Ainsi, sur les plus de 1.000 migrants recueillis en mer par quatre bateaux ambulance, après avoir fui de Libye sur des embarcations de fortune, seuls ceux sauvés par l’Ocean Viking de l’ONG SOS Méditerranée étaient encore bloqués mercredi au large de l’Italie.

Pourquoi c’est le coup de froid entre la France et l’Italie ?

Paris n’a que peu goûté au coup de bluff italien. Mardi soir, les services de la nouvelle Première ministre d’extrême droite Giorgia Meloni ont salué la France qui accepterait d’accueillir l’Ocean Viking dans l’un de ses ports. Mercredi le ministre des Affaires étrangères italien Antonio Tajani a, lui, affirmé dans une interview que le président Emmanuel Macron lui-même aurait décidé «d’ouvrir le port de Marseille».

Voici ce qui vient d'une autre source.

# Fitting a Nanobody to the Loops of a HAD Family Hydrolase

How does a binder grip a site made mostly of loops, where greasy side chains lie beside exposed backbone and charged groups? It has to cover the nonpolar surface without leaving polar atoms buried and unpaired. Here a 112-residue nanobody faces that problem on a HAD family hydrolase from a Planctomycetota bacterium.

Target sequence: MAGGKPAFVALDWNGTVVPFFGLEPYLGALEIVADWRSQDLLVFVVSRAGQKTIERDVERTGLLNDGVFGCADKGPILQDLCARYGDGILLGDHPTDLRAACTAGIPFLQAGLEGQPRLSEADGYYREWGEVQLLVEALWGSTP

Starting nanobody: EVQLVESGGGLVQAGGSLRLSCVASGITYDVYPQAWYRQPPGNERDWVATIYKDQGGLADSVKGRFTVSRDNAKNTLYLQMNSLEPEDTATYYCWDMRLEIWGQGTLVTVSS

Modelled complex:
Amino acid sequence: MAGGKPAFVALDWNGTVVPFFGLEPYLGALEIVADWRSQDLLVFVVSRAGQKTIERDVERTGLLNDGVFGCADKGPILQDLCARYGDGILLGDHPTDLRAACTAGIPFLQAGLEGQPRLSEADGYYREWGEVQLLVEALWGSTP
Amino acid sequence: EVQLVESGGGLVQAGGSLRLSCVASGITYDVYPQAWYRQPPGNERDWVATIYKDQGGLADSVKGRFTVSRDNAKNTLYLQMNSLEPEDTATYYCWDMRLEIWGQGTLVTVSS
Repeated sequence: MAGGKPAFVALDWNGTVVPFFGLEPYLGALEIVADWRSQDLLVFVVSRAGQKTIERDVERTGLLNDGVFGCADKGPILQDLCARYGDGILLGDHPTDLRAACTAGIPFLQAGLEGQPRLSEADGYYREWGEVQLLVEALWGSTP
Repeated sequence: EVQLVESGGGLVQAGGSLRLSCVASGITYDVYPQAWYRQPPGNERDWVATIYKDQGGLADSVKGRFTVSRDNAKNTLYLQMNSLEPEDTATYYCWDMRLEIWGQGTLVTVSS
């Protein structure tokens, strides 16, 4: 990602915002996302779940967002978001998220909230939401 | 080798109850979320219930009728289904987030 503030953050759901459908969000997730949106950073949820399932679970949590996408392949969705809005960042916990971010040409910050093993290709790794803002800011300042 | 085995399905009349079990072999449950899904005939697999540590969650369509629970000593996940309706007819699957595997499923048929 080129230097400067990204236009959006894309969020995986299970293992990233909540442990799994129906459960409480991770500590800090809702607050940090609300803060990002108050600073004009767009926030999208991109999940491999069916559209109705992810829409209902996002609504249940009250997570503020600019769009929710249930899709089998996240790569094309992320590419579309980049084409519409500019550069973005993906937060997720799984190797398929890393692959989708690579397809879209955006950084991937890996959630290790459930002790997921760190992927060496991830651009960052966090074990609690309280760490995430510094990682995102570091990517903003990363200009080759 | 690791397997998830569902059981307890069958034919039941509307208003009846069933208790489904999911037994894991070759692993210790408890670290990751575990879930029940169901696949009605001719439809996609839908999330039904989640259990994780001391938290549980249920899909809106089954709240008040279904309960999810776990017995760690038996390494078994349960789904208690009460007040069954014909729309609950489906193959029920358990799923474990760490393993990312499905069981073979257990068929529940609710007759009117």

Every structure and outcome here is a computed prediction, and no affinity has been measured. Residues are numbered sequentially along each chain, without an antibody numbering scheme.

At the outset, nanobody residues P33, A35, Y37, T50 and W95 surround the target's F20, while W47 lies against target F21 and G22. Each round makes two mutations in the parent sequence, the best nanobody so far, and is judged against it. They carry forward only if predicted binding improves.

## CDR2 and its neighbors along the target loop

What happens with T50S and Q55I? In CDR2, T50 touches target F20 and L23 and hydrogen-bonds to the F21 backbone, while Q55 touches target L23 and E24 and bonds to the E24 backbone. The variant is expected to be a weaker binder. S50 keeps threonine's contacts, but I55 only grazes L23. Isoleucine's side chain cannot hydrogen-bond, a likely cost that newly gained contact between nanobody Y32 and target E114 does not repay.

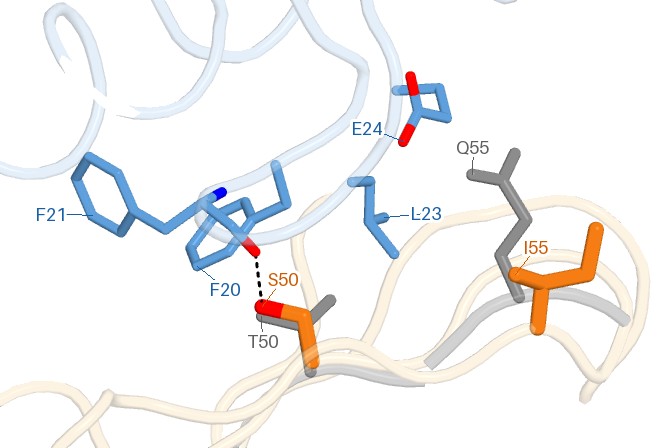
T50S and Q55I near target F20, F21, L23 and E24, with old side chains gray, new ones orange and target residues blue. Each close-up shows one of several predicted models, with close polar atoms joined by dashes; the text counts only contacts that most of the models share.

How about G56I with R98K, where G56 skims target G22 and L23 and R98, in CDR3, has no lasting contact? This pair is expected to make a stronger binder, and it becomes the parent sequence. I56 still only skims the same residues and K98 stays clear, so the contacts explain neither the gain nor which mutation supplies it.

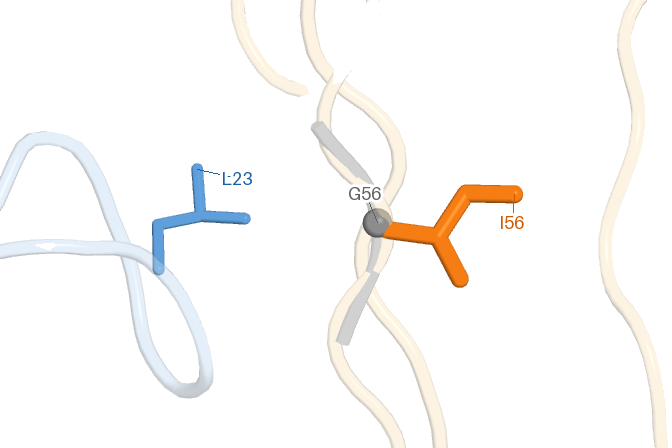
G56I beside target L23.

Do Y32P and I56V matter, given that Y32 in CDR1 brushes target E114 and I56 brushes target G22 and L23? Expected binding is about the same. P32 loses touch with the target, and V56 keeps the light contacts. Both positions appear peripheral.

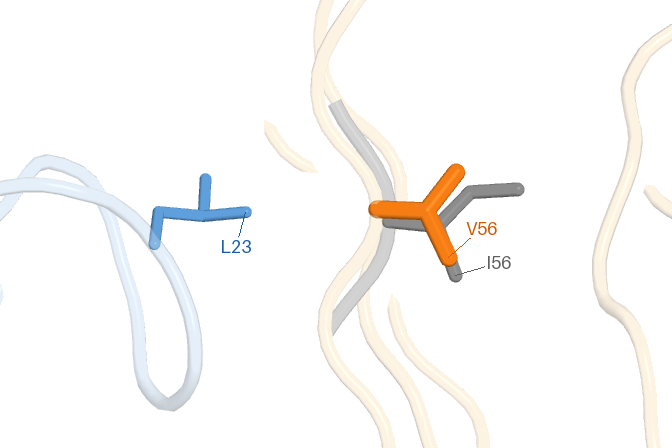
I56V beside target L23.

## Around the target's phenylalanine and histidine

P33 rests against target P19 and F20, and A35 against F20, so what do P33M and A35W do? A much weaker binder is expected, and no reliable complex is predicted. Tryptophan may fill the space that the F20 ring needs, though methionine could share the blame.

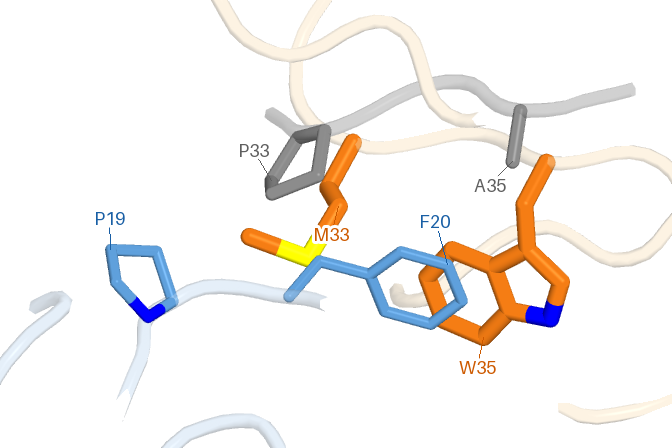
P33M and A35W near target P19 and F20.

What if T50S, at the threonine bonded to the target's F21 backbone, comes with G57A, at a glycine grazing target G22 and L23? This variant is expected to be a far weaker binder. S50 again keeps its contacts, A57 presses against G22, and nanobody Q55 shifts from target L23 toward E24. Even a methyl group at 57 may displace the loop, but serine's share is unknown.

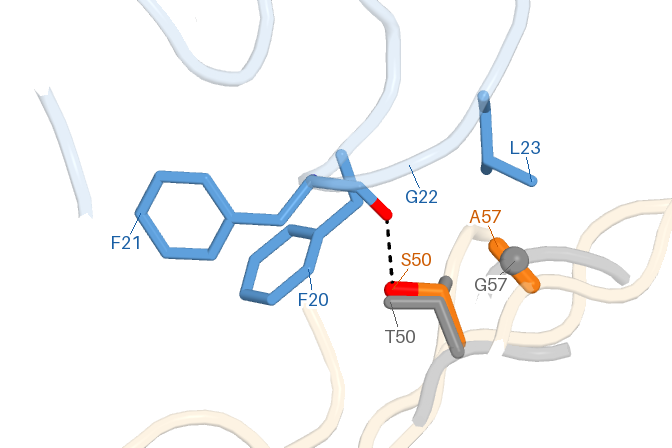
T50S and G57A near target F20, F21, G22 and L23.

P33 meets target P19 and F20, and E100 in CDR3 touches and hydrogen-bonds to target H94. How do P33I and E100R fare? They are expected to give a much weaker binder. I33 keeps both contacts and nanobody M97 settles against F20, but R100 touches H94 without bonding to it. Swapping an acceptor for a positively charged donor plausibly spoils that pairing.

Démenti immédiat de l’exécutif français, fustigeant le « comportement inacceptable » de leur voisin « contraire au droit de la mer et à l’esprit de solidarité européenne ». Rome doit «jouer son rôle» et «respecter ses engagements européens», a insisté mercredi sur la radio franceinfo le porte-parole du gouvernement français Olivier Véran.

De quoi refroidir les relations entre la femme politique d’extrême droite et Emmanuel Macron, qui avait tout de même été le premier dirigeant étranger à la rencontrer à l’issue de son élection, à la fin du mois d’octobre. Une passe d’armes entre Rome et Paris qui rappelle le bras de fer qui avait déjà opposé les Européens à l’Italie il y a quatre ans, sous le gouvernement de Matteo Salvin. Paris et Rome s’étaient notamment accrochés autour du sort de l’Aquarius, l’ancien navire de l’ONG SOS Méditerranée, qui avait finalement dû débarquer à Valence en Espagne.

Pourquoi ce regain de tension entre Paris et l’Italie de Meloni ?

L’Italie a constaté cette année une forte augmentation des entrées sur son territoire par la mer, selon les chiffres du ministère de l’Intérieur, avec 88.100 personnes arrivées sur ses côtes depuis le 1er janvier. Sans surprise, la Première ministre italienne durcit la ligne politique migratoire de son pays depuis son arrivée aux affaires, en n’acceptant de recueillir que les mineurs ou les malades. Scandalisée, son opposition dénonce une « sélection » de migrants.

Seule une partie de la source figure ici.